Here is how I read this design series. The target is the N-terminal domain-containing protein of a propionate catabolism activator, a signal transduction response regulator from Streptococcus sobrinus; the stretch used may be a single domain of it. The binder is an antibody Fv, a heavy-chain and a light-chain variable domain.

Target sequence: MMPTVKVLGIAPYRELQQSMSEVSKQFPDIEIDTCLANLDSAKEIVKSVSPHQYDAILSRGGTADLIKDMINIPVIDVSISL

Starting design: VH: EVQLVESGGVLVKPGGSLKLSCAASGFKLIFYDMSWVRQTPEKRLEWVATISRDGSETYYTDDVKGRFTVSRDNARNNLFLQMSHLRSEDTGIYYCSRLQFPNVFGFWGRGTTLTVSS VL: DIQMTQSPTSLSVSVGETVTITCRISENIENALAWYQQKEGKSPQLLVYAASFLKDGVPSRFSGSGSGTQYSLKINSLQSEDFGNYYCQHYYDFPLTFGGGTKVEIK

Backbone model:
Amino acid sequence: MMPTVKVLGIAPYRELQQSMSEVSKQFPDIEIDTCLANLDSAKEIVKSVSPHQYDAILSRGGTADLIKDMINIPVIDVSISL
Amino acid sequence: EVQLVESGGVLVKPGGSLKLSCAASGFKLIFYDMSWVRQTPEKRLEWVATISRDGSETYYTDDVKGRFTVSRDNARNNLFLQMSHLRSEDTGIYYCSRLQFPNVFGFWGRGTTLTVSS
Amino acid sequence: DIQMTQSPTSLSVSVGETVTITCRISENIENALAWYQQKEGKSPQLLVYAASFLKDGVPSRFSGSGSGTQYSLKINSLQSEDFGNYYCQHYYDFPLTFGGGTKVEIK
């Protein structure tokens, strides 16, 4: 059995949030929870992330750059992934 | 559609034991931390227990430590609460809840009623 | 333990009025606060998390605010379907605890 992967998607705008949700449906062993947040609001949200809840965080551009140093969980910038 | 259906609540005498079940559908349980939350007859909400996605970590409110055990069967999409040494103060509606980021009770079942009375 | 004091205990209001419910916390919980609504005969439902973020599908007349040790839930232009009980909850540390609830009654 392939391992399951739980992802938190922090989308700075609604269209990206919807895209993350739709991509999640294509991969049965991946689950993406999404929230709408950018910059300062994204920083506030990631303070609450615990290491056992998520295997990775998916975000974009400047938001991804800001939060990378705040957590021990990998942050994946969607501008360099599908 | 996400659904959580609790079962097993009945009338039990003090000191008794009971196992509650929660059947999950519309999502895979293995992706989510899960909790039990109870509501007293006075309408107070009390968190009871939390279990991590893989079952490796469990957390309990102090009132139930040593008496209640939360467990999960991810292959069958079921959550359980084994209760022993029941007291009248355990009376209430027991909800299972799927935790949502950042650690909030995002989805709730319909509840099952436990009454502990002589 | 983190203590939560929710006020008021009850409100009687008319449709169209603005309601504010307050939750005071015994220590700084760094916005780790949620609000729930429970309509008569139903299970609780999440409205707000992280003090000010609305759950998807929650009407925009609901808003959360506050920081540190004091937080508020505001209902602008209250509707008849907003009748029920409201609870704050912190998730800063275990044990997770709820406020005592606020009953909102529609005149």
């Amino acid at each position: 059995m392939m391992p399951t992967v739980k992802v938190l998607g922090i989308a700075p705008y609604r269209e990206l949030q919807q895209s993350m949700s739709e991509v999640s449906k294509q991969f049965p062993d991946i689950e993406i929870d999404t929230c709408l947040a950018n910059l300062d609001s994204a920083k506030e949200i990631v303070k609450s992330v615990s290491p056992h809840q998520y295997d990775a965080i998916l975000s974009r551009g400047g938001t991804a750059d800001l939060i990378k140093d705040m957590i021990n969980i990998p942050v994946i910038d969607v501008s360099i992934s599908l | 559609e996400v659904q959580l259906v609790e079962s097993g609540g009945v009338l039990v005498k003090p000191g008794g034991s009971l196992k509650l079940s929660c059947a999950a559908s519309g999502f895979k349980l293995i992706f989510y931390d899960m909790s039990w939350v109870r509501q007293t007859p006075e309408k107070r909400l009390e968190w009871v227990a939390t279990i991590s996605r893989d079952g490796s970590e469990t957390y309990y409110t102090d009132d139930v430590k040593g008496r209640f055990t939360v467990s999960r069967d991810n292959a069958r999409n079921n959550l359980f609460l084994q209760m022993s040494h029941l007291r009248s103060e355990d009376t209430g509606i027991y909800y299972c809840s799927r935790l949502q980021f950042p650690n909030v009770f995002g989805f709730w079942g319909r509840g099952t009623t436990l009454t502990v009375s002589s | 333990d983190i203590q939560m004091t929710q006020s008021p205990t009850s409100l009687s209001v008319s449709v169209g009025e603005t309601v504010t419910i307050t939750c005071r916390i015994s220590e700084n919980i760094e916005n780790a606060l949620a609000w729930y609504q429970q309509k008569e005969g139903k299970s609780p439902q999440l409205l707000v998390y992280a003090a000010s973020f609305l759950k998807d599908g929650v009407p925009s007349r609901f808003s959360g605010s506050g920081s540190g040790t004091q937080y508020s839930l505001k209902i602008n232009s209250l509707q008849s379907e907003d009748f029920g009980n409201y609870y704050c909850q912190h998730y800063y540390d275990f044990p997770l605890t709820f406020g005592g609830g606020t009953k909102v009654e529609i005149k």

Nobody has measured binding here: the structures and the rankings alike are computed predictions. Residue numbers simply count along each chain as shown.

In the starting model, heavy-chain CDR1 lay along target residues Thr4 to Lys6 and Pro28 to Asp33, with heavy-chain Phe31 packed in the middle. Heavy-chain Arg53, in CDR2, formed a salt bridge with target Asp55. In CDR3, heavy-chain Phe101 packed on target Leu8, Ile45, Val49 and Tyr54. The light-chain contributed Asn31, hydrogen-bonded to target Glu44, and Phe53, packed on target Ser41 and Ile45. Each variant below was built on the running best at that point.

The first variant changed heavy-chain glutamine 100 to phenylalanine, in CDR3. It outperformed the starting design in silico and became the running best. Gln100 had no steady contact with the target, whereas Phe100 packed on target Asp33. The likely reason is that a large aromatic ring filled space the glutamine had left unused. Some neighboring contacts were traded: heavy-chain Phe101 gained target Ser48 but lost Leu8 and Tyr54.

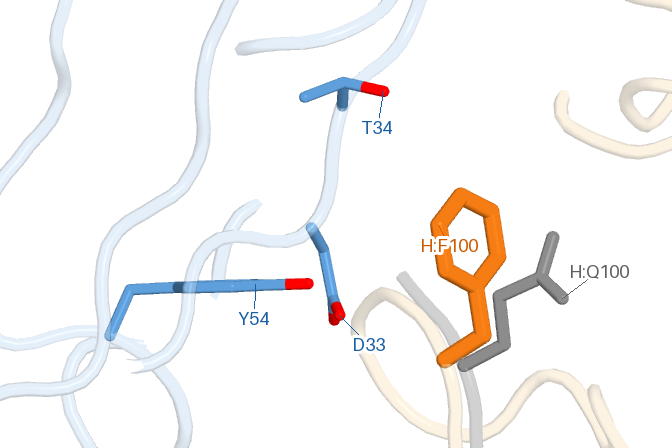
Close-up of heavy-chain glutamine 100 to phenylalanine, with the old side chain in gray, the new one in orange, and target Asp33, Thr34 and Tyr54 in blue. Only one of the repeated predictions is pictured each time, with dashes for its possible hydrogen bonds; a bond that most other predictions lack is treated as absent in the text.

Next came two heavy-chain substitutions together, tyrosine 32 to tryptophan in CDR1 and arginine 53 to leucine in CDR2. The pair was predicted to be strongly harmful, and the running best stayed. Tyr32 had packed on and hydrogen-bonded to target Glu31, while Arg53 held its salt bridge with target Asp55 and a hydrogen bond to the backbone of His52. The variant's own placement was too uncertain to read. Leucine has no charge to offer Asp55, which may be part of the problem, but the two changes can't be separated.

================================

What you return should be the whole listing, word for word, without its pictures.

Written answer:
Here is how I read this design series. The target is the N-terminal domain-containing protein of a propionate catabolism activator, a signal transduction response regulator from Streptococcus sobrinus; the stretch used may be a single domain of it. The binder is an antibody Fv, a heavy-chain and a light-chain variable domain.

Target sequence: MMPTVKVLGIAPYRELQQSMSEVSKQFPDIEIDTCLANLDSAKEIVKSVSPHQYDAILSRGGTADLIKDMINIPVIDVSISL

Starting design: VH: EVQLVESGGVLVKPGGSLKLSCAASGFKLIFYDMSWVRQTPEKRLEWVATISRDGSETYYTDDVKGRFTVSRDNARNNLFLQMSHLRSEDTGIYYCSRLQFPNVFGFWGRGTTLTVSS VL: DIQMTQSPTSLSVSVGETVTITCRISENIENALAWYQQKEGKSPQLLVYAASFLKDGVPSRFSGSGSGTQYSLKINSLQSEDFGNYYCQHYYDFPLTFGGGTKVEIK

Backbone model:
Amino acid sequence: MMPTVKVLGIAPYRELQQSMSEVSKQFPDIEIDTCLANLDSAKEIVKSVSPHQYDAILSRGGTADLIKDMINIPVIDVSISL
Amino acid sequence: EVQLVESGGVLVKPGGSLKLSCAASGFKLIFYDMSWVRQTPEKRLEWVATISRDGSETYYTDDVKGRFTVSRDNARNNLFLQMSHLRSEDTGIYYCSRLQFPNVFGFWGRGTTLTVSS
Amino acid sequence: DIQMTQSPTSLSVSVGETVTITCRISENIENALAWYQQKEGKSPQLLVYAASFLKDGVPSRFSGSGSGTQYSLKINSLQSEDFGNYYCQHYYDFPLTFGGGTKVEIK
């Protein structure tokens, strides 16, 4: 059995949030929870992330750059992934 | 559609034991931390227990430590609460809840009623 | 333990009025606060998390605010379907605890 992967998607705008949700449906062993947040609001949200809840965080551009140093969980910038 | 259906609540005498079940559908349980939350007859909400996605970590409110055990069967999409040494103060509606980021009770079942009375 | 004091205990209001419910916390919980609504005969439902973020599908007349040790839930232009009980909850540390609830009654 392939391992399951739980992802938190922090989308700075609604269209990206919807895209993350739709991509999640294509991969049965991946689950993406999404929230709408950018910059300062994204920083506030990631303070609450615990290491056992998520295997990775998916975000974009400047938001991804800001939060990378705040957590021990990998942050994946969607501008360099599908 | 996400659904959580609790079962097993009945009338039990003090000191008794009971196992509650929660059947999950519309999502895979293995992706989510899960909790039990109870509501007293006075309408107070009390968190009871939390279990991590893989079952490796469990957390309990102090009132139930040593008496209640939360467990999960991810292959069958079921959550359980084994209760022993029941007291009248355990009376209430027991909800299972799927935790949502950042650690909030995002989805709730319909509840099952436990009454502990002589 | 983190203590939560929710006020008021009850409100009687008319449709169209603005309601504010307050939750005071015994220590700084760094916005780790949620609000729930429970309509008569139903299970609780999440409205707000992280003090000010609305759950998807929650009407925009609901808003959360506050920081540190004091937080508020505001209902602008209250509707008849907003009748029920409201609870704050912190998730800063275990044990997770709820406020005592606020009953909102529609005149």
């Amino acid at each position: 059995m392939m391992p399951t992967v739980k992802v938190l998607g922090i989308a700075p705008y609604r269209e990206l949030q919807q895209s993350m949700s739709e991509v999640s449906k294509q991969f049965p062993d991946i689950e993406i929870d999404t929230c709408l947040a950018n910059l300062d609001s994204a920083k506030e949200i990631v303070k609450s992330v615990s290491p056992h809840q998520y295997d990775a965080i998916l975000s974009r551009g400047g938001t991804a750059d800001l939060i990378k140093d705040m957590i021990n969980i990998p942050v994946i910038d969607v501008s360099i992934s599908l | 559609e996400v659904q959580l259906v609790e079962s097993g609540g009945v009338l039990v005498k003090p000191g008794g034991s009971l196992k509650l079940s929660c059947a999950a559908s519309g999502f895979k349980l293995i992706f989510y931390d899960m909790s039990w939350v109870r509501q007293t007859p006075e309408k107070r909400l009390e968190w009871v227990a939390t279990i991590s996605r893989d079952g490796s970590e469990t957390y309990y409110t102090d009132d139930v430590k040593g008496r209640f055990t939360v467990s999960r069967d991810n292959a069958r999409n079921n959550l359980f609460l084994q209760m022993s040494h029941l007291r009248s103060e355990d009376t209430g509606i027991y909800y299972c809840s799927r935790l949502q980021f950042p650690n909030v009770f995002g989805f709730w079942g319909r509840g099952t009623t436990l009454t502990v009375s002589s | 333990d983190i203590q939560m004091t929710q006020s008021p205990t009850s409100l009687s209001v008319s449709v169209g009025e603005t309601v504010t419910i307050t939750c005071r916390i015994s220590e700084n919980i760094e916005n780790a606060l949620a609000w729930y609504q429970q309509k008569e005969g139903k299970s609780p439902q999440l409205l707000v998390y992280a003090a000010s973020f609305l759950k998807d599908g929650v009407p925009s007349r609901f808003s959360g605010s506050g920081s540190g040790t004091q937080y508020s839930l505001k209902i602008n232009s209250l509707q008849s379907e907003d009748f029920g009980n409201y609870y704050c909850q912190h998730y800063y540390d275990f044990p997770l605890t709820f406020g005592g609830g606020t009953k909102v009654e529609i005149k």

Nobody has measured binding here: the structures and the rankings alike are computed predictions. Residue numbers simply count along each chain as shown.

In the starting model, heavy-chain CDR1 lay along target residues Thr4 to Lys6 and Pro28 to Asp33, with heavy-chain Phe31 packed in the middle. Heavy-chain Arg53, in CDR2, formed a salt bridge with target Asp55. In CDR3, heavy-chain Phe101 packed on target Leu8, Ile45, Val49 and Tyr54. The light-chain contributed Asn31, hydrogen-bonded to target Glu44, and Phe53, packed on target Ser41 and Ile45. Each variant below was built on the running best at that point.

The first variant changed heavy-chain glutamine 100 to phenylalanine, in CDR3. It outperformed the starting design in silico and became the running best. Gln100 had no steady contact with the target, whereas Phe100 packed on target Asp33. The likely reason is that a large aromatic ring filled space the glutamine had left unused. Some neighboring contacts were traded: heavy-chain Phe101 gained target Ser48 but lost Leu8 and Tyr54.

Close-up of heavy-chain glutamine 100 to phenylalanine, with the old side chain in gray, the new one in orange, and target Asp33, Thr34 and Tyr54 in blue. Only one of the repeated predictions is pictured each time, with dashes for its possible hydrogen bonds; a bond that most other predictions lack is treated as absent in the text.

Next came two heavy-chain substitutions together, tyrosine 32 to tryptophan in CDR1 and arginine 53 to leucine in CDR2. The pair was predicted to be strongly harmful, and the running best stayed. Tyr32 had packed on and hydrogen-bonded to target Glu31, while Arg53 held its salt bridge with target Asp55 and a hydrogen bond to the backbone of His52. The variant's own placement was too uncertain to read. Leucine has no charge to offer Asp55, which may be part of the problem, but the two changes can't be separated.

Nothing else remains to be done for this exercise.